There was a very large meta-analysis published in JAMA Pediatrics this week reviewing the efficacy and safety of the COVID-19 vaccine in children 5-11 years old. The meta-analysis included 17 studies with 10,935,541 vaccinated and 2,635,251 unvaccinated children. This is a huge review. Vaccination was shown to be associated with “lower risks of SARS-CoV-2 infection, COVID-19–related illnesses, and hospitalizations due to COVID-19–related illnesses.” This means less infections, symptoms, hospitalizations, and MISC. Adverse reactions from the vaccine were quite common (pain, fever) and were generally mild and were more common for the vaccine compared to placebo. The risk of myocarditis was 1.8 cases per million vaccines after the second dose. For perspective, the risk of developing myocarditis after having COVID is higher than the risk of getting COVID from the vaccination. An Israeli study showed that the “risk of developing myocarditis following SARS-CoV-2 infection was 18 times higher than the control group, while it was 3 times higher following vaccination than the control.” My kids are vaccinated. Ultimately, the most important line for parents to read and think about from the authors is the following: “vaccination was associated with lower risks of SARS-CoV-2 infections, severe COVID-19–related illnesses, and hospitalizations due to COVID-19 and (2) while mRNA COVID-19 vaccination compared with placebo was associated with any AEs, most of them were non severe and transient.”

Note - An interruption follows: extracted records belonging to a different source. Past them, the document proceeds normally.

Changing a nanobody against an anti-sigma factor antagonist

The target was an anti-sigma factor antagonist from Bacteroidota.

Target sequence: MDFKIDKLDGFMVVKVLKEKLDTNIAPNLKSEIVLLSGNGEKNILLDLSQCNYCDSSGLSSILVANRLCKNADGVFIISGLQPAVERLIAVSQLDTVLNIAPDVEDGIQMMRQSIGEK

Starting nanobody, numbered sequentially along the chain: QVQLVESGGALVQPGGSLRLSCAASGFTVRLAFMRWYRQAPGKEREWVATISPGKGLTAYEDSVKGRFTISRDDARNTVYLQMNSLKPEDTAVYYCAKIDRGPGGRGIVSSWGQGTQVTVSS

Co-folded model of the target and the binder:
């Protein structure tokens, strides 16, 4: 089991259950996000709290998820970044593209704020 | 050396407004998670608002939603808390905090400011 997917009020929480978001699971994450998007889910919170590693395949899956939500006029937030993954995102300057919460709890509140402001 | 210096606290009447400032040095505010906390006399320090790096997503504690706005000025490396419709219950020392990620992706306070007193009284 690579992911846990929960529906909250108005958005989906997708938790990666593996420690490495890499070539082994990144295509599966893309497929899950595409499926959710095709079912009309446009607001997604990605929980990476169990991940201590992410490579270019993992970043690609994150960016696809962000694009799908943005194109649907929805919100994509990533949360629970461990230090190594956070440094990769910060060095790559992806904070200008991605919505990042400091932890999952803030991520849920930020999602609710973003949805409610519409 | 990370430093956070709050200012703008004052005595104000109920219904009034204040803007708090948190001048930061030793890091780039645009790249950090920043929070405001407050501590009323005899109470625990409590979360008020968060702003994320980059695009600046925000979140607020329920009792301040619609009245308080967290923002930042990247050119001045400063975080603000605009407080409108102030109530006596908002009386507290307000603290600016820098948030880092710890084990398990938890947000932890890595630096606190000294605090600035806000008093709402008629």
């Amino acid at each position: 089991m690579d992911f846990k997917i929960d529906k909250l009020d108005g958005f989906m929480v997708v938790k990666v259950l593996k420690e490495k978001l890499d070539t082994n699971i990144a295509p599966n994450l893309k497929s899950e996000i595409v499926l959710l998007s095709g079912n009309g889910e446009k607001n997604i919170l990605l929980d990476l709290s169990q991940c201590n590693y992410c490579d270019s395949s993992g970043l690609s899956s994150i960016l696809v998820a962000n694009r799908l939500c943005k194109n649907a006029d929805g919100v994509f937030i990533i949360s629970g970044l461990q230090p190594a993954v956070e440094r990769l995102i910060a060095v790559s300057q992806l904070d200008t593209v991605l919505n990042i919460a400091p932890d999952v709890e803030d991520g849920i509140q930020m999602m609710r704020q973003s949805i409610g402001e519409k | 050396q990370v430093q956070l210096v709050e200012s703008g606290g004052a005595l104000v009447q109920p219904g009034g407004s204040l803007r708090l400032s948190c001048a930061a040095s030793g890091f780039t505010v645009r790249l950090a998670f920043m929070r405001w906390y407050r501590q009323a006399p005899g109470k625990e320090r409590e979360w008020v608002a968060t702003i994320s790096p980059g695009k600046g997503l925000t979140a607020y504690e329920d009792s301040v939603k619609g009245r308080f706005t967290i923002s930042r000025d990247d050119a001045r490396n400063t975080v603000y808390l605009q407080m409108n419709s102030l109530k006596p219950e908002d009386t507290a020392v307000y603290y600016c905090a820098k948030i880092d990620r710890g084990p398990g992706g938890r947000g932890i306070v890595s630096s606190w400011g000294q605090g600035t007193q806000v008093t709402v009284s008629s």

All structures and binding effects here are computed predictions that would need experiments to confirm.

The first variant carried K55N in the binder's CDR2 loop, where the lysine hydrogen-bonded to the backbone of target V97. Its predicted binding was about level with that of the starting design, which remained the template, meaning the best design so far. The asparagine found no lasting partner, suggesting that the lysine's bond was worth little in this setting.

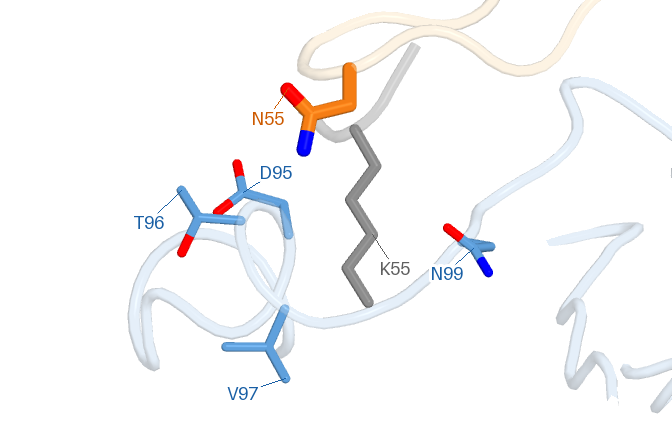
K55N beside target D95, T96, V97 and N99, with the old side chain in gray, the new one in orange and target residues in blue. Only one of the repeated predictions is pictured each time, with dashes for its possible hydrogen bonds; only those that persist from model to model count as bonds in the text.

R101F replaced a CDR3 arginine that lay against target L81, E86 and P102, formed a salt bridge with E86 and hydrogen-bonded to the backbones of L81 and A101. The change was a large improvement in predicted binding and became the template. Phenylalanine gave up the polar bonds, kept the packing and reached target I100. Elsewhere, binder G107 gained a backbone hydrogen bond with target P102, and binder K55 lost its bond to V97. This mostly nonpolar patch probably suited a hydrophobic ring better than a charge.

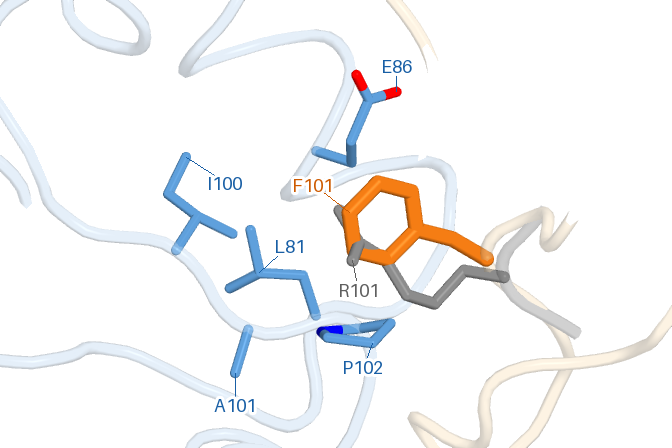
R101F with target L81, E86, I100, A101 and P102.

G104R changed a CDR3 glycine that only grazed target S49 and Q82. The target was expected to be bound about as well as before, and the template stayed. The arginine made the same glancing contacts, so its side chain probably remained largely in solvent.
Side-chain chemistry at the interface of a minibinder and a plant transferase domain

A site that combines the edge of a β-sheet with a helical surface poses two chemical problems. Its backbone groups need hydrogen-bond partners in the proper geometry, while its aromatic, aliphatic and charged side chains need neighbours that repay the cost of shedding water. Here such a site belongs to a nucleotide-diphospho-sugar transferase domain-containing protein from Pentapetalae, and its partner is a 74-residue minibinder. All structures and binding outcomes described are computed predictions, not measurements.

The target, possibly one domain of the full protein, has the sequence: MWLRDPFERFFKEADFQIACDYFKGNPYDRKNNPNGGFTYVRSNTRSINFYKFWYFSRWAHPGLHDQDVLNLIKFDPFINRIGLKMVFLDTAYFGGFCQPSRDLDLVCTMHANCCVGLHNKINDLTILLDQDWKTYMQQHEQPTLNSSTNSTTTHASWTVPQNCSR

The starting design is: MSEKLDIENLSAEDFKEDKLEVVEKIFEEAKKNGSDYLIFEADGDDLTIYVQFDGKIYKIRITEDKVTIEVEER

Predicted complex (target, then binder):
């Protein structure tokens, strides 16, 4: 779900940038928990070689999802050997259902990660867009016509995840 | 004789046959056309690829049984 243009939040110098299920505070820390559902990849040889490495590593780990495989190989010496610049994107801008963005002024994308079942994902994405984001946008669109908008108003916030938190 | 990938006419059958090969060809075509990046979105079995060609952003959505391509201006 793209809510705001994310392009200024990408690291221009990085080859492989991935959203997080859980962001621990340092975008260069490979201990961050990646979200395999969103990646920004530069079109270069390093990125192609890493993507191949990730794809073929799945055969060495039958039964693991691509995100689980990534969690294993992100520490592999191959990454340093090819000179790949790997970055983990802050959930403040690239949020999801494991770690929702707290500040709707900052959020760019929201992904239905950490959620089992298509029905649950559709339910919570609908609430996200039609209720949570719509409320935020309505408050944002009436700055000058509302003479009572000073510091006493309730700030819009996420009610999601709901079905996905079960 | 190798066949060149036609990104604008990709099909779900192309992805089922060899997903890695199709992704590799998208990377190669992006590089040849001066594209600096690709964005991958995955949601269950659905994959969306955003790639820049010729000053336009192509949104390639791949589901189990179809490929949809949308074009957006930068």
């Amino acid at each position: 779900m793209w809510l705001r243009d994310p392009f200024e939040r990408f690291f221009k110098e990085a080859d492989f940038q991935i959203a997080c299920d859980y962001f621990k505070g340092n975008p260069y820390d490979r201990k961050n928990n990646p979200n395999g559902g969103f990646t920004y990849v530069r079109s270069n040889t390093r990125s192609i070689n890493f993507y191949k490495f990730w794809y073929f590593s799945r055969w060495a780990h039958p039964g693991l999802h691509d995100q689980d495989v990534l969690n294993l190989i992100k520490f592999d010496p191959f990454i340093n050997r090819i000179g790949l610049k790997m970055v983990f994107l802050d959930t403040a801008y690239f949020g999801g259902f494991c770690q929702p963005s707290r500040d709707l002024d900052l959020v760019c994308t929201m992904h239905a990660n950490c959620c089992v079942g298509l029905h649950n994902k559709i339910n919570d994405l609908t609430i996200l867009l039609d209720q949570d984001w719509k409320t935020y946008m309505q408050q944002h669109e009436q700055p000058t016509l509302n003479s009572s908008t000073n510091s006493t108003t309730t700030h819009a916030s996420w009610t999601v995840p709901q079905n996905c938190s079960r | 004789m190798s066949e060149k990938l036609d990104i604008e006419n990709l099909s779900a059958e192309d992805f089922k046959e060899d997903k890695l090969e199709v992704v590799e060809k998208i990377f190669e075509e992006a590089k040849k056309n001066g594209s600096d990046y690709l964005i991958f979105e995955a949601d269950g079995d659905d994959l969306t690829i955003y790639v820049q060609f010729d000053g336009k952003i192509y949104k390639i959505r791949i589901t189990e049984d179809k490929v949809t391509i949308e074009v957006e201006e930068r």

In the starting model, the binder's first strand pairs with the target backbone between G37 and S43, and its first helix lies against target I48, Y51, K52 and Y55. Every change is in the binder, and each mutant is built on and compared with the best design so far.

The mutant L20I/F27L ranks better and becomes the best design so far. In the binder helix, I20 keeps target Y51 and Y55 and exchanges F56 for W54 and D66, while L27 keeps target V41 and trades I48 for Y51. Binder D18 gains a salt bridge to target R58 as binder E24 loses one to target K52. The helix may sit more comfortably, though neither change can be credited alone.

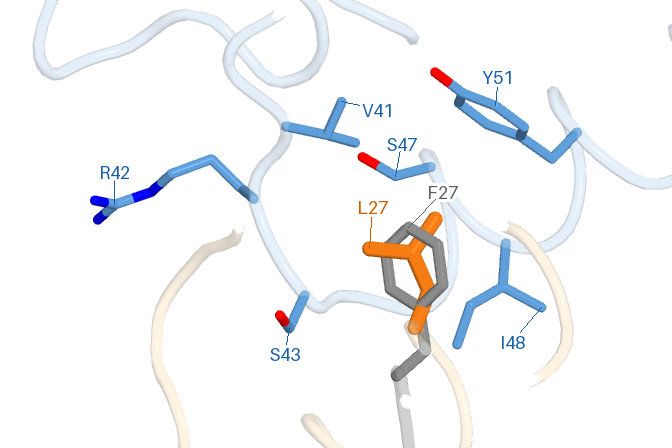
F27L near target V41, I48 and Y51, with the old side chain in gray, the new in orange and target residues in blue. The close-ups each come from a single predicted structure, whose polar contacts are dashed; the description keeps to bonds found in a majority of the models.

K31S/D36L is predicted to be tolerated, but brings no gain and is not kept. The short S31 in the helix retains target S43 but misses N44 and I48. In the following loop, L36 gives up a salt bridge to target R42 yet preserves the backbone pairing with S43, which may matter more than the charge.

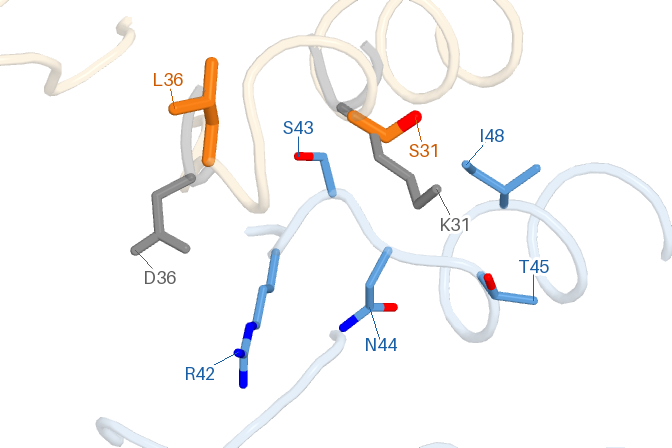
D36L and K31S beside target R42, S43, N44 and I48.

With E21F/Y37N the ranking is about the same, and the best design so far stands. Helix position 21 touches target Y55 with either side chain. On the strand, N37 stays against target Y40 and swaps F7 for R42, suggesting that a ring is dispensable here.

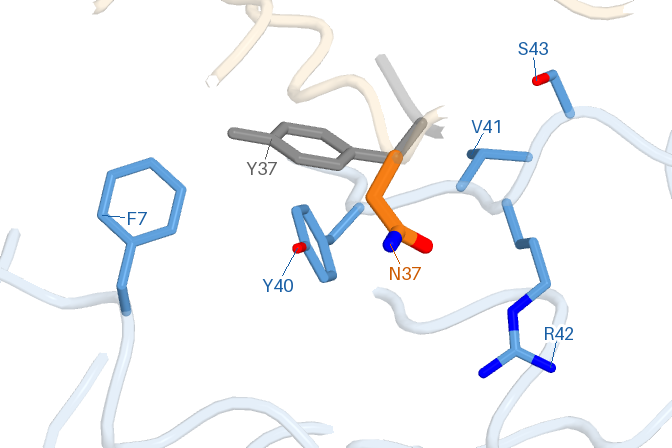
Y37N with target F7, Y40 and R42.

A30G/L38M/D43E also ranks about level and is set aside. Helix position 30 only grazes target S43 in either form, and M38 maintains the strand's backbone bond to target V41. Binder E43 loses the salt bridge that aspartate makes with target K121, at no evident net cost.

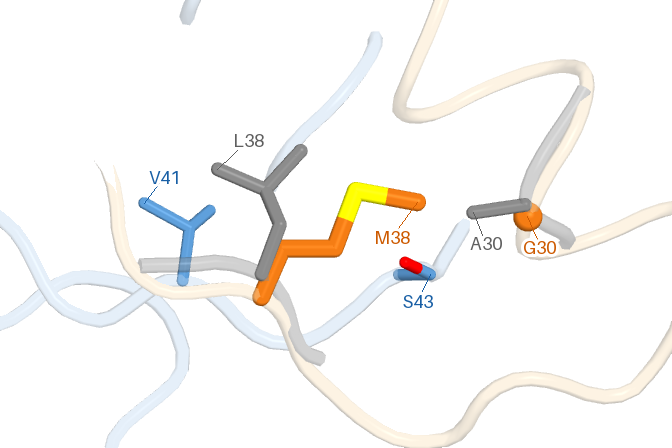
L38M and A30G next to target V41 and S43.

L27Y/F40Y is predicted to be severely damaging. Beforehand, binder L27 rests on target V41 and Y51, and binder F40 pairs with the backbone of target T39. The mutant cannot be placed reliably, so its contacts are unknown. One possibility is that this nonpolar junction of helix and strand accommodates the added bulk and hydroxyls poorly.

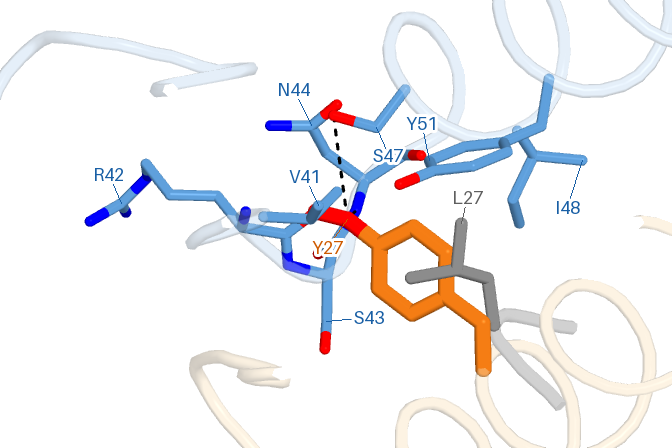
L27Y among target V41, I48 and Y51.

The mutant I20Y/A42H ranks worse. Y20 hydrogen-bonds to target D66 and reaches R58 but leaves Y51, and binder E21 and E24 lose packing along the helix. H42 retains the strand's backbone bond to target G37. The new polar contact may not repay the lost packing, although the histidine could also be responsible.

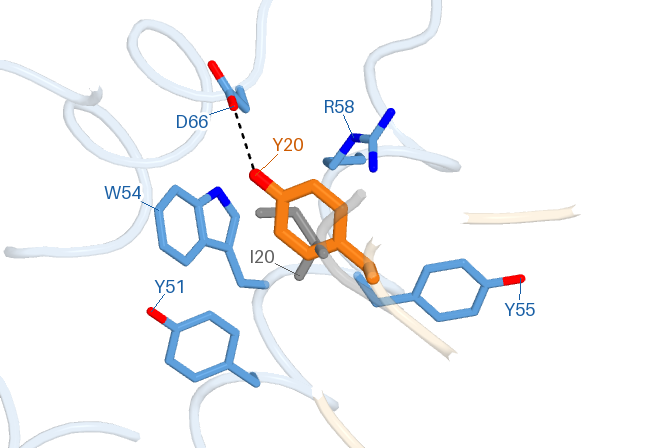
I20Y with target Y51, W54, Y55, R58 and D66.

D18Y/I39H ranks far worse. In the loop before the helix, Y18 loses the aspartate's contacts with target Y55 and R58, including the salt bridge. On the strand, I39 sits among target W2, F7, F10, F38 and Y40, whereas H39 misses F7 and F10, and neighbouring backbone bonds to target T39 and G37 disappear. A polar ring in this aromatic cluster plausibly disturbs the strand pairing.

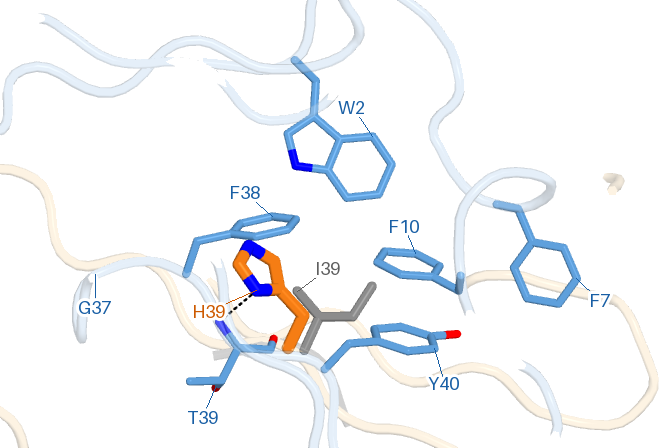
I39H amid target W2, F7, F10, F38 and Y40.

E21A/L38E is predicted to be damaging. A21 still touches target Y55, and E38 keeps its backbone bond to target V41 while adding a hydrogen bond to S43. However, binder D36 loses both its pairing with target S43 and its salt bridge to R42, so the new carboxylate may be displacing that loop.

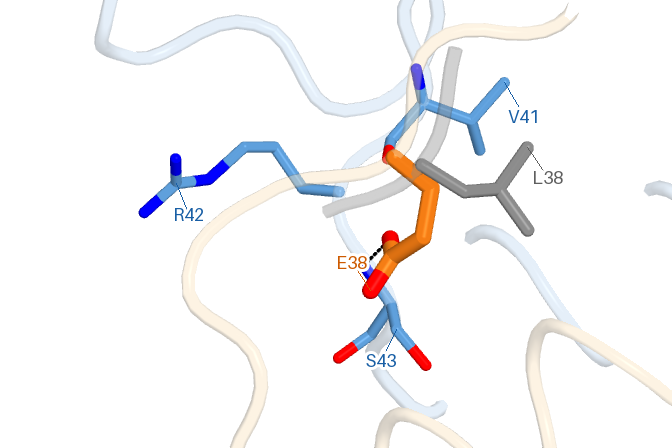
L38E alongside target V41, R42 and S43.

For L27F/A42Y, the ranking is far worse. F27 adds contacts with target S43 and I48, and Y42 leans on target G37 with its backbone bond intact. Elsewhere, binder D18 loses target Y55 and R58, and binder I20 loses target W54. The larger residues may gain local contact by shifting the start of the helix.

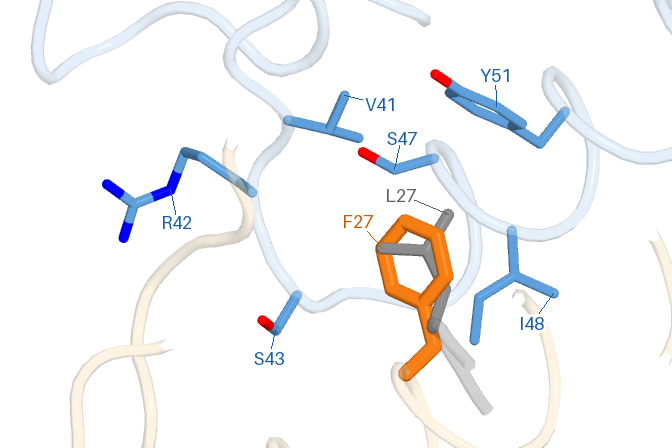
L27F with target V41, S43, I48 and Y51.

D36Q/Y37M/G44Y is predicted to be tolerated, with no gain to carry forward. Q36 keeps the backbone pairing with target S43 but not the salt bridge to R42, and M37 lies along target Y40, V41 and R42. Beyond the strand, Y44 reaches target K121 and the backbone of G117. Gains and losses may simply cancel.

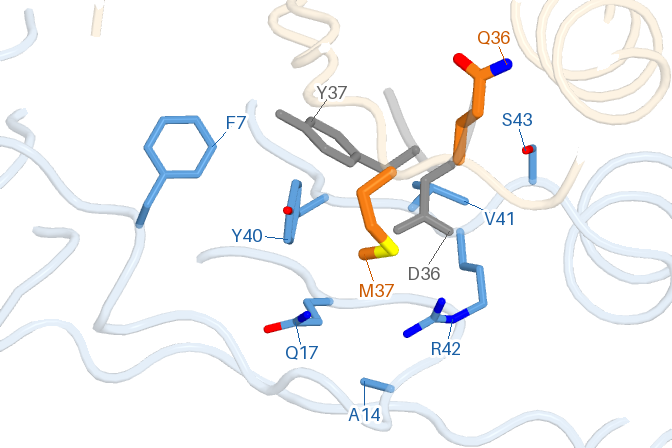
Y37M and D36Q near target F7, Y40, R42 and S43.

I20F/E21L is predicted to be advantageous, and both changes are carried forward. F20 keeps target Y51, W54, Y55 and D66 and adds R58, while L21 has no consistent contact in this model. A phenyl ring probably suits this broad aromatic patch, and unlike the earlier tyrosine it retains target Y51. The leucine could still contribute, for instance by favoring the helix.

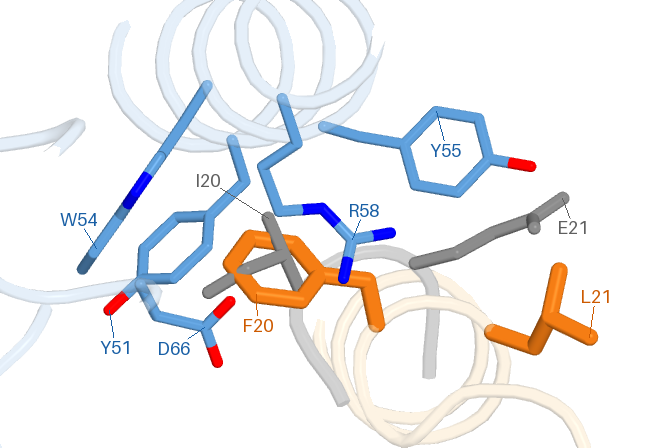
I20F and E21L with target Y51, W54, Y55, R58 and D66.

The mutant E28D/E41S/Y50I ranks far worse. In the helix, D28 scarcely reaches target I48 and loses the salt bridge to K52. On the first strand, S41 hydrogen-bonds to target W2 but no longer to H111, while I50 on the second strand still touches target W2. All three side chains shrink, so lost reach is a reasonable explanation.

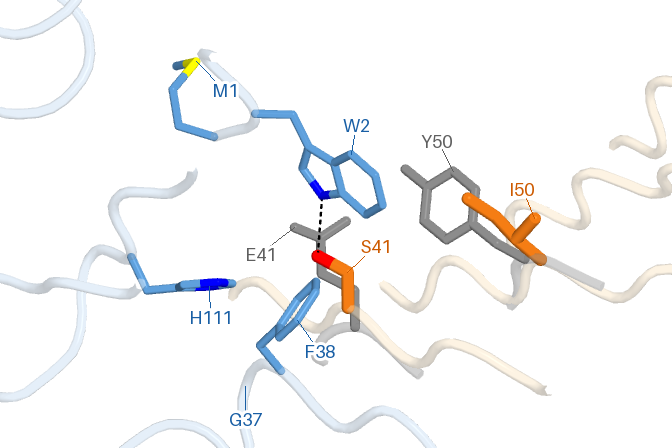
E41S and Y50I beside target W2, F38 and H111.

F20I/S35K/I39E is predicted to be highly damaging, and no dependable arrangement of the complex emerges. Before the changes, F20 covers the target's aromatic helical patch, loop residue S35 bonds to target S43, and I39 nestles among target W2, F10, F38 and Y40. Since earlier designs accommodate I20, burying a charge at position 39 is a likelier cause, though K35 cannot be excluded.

We’re going to hear a lot more about vaccines over the next few days. The FDA Vaccines and Related Biological Products Advisory Committee met yesterday to review recent recommendations that COVID vaccines become an annual event, like a flu shot. It may be twice a year for immunocompromised people, young children, and older adults but for most people, annually will be the way to go. It’s likely the original formula will be phased out and the bivalent vaccine would be used for the first series of doses as well. Like the flu shot, it’s possible the fall dose will be based on the most likely variant circulating in the spring.
Coronavirus is not quite done with us yet.
Science matters. Get vaccinated (or your booster). Keep a mask handy.